No. Kyvos runs on top of your existing cloud data warehouse or lakehouse and enhances it with semantic intelligence and high-performance execution. Enterprises retain their existing data investments while unlocking scale at the analytics layer.
How does Kyvos help enterprises scale analytics without re-modeling?
Enterprises scale business complexity—more data, domains, KPIs and hierarchies—within a single semantic model, eliminating the need to split models or rebuild analytics. Kyvos prevents the fragmentation and metric drift that typically emerge as organizations grow.
What happens to performance when thousands of users query data simultaneously?
Enterprises maintain consistent, sub-second analytics performance even under massive concurrency. Kyvos is designed so analytics adoption can expand enterprise-wide without throttling or degraded user experience.
Does analytics performance degrade as data volumes grow?

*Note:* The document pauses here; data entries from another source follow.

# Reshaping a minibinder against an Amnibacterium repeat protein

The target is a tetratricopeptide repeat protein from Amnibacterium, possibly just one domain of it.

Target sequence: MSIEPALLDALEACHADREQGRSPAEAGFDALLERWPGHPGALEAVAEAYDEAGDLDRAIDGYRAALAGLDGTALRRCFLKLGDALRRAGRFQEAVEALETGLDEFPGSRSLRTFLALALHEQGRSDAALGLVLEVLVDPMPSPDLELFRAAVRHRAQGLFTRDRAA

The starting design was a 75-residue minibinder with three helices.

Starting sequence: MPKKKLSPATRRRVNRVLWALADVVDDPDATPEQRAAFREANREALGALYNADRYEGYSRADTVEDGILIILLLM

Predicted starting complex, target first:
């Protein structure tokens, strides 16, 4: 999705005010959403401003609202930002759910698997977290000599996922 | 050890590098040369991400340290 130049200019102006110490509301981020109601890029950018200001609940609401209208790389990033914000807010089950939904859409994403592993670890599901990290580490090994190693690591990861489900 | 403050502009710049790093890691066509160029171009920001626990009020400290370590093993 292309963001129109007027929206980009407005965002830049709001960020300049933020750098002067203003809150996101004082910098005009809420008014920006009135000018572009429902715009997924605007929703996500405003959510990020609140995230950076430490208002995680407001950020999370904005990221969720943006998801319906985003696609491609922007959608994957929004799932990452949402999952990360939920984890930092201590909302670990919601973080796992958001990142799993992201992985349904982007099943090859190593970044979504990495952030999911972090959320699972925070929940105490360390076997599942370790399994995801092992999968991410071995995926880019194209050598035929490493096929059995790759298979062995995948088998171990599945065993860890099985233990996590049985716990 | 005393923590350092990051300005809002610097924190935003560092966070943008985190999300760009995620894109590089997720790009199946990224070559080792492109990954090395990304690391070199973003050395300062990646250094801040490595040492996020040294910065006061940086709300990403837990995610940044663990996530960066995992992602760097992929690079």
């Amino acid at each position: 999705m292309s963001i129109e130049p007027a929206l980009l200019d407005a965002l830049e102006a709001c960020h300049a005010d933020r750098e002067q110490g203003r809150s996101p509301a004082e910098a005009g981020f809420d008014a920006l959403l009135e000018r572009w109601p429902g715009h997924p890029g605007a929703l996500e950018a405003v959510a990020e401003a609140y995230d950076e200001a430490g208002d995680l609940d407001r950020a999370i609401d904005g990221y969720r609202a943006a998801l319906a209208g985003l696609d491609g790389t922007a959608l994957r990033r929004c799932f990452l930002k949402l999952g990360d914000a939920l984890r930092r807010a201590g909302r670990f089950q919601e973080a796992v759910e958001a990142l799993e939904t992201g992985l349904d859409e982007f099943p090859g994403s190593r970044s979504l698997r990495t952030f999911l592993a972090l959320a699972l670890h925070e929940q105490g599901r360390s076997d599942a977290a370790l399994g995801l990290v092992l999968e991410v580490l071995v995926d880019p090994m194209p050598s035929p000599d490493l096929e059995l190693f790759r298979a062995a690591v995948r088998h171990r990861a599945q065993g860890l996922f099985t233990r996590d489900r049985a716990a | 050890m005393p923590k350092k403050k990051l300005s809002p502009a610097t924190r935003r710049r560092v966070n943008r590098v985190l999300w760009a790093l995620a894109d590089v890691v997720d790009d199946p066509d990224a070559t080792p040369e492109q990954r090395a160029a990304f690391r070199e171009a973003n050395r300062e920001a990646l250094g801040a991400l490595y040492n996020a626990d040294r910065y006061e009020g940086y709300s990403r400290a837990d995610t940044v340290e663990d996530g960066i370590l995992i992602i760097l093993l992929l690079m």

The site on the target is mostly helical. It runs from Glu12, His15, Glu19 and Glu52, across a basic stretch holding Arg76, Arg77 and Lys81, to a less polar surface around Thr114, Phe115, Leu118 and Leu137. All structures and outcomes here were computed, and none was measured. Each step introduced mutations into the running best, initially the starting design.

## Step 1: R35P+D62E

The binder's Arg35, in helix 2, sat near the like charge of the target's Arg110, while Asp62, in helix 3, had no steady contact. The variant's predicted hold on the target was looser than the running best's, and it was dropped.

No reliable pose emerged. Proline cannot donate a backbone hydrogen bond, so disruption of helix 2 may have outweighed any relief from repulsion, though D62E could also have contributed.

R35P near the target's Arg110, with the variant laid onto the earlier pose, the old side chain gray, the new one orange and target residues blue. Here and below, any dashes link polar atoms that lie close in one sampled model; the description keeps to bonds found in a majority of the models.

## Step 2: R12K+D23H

No. With Kyvos, enterprises scale to very large data volumes on cloud data warehouses and lakehouses without increasing latency or incurring runaway compute costs. Performance scales linearly with demand rather than relying on brute-force compute.
Can Kyvos support both BI and AI workloads at scale?

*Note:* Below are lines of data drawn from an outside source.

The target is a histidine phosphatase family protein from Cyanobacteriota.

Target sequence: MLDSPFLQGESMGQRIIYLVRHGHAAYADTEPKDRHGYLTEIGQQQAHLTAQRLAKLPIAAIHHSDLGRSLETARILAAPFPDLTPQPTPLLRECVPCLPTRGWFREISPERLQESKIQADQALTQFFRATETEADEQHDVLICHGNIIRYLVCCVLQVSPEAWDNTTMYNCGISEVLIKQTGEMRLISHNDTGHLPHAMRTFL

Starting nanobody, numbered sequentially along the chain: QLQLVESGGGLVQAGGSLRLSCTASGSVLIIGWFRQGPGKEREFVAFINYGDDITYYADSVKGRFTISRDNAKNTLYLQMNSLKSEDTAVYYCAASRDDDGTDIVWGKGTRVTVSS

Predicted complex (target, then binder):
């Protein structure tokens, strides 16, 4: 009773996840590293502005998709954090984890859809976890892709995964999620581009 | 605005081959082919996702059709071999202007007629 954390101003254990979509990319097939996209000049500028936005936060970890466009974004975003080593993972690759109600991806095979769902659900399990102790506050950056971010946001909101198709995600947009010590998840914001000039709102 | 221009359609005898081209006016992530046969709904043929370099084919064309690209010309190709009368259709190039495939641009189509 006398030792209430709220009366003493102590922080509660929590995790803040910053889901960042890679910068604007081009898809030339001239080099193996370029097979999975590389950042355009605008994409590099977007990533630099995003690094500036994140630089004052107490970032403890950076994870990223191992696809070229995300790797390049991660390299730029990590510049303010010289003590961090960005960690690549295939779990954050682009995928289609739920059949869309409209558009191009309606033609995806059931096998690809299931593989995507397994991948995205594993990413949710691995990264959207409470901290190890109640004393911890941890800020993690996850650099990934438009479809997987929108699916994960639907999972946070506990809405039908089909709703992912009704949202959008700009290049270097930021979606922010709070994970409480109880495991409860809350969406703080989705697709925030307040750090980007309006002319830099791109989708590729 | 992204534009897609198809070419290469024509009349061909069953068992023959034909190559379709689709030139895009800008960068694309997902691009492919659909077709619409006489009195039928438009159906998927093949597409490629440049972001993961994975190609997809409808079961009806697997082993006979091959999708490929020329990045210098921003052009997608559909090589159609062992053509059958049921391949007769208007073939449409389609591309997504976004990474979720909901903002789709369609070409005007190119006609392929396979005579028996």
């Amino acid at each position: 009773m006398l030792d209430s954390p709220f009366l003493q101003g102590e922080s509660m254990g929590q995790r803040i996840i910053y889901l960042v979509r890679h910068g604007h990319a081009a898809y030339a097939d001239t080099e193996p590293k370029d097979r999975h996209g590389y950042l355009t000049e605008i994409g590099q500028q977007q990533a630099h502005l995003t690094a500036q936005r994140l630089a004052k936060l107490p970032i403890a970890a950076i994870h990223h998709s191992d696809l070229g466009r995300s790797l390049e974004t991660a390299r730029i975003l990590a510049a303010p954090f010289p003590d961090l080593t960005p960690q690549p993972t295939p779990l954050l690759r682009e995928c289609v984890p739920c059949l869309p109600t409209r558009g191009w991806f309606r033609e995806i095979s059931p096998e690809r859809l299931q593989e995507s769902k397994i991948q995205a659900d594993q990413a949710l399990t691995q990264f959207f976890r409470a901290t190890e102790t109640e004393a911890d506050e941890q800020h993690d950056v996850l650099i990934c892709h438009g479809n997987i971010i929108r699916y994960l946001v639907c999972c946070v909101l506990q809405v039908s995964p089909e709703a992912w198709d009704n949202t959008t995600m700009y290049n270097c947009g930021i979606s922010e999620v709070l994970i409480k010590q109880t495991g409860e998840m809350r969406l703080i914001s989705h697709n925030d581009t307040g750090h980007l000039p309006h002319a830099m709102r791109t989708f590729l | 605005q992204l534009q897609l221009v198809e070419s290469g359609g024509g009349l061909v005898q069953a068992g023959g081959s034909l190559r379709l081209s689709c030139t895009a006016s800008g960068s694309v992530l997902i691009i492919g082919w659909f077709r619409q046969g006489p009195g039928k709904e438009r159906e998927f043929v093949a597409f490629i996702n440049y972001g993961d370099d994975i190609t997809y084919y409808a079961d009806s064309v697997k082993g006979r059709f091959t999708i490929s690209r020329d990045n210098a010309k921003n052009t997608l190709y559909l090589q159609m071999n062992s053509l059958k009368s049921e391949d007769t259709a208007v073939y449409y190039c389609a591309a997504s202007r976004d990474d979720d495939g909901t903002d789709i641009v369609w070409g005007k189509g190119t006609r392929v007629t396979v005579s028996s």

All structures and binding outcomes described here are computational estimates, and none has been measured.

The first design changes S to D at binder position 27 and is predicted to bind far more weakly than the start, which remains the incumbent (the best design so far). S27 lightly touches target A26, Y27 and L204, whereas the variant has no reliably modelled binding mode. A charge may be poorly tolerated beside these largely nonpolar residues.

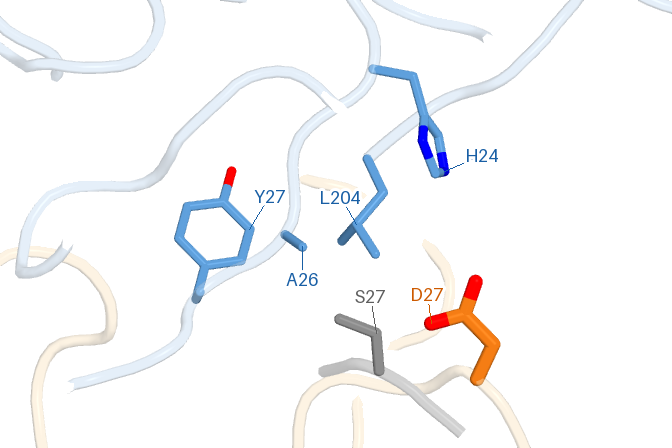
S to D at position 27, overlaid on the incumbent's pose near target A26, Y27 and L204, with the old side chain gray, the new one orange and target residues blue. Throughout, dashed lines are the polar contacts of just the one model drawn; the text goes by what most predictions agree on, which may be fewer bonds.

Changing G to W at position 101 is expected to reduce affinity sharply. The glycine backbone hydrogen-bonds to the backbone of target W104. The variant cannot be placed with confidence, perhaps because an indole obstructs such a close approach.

Yes. Enterprises use Kyvos as a single governed semantic foundation to support dashboards, self-service analytics, AI agents and LLM pipelines. Because Kyvos serves both, BI and AI scale together using the same definitions, hierarchies and logic.
Can enterprises use multiple BI tools without duplicating logic?
Yes. Multiple BI tools connect simultaneously to Kyvos without rebuilding models or calculations. This allows teams to scale analytics consumption while avoiding tool-specific semantic silos.
How does Kyvos prevent metric drift as analytics usage expands?
Kyvos enforces centralized definitions, access controls and lineage so all teams and tools rely on the same business logic. Consistency is maintained even as new users, teams and use cases are added.
Does scaling analytics increase operational complexity?
No. Enterprises scale analytics without manual tuning, data model management or performance firefighting. Operational effort remains flat even as data volume, users and query complexity grow.
How does Kyvos support long-term analytics evolution?
Kyvos allows enterprises to continuously add new data sources, dimensions, KPIs and use cases without breaking existing dashboards or workflows. Analytics evolves incrementally instead of requiring disruptive re-platforming cycles.
Is Kyvos suitable for enterprise-wide analytics adoption?
Yes. Kyvos is designed for large-scale enterprise deployments with thousands of users, diverse tools and mixed BI and AI workloads. It supports the transition from departmental analytics to enterprise-wide intelligence.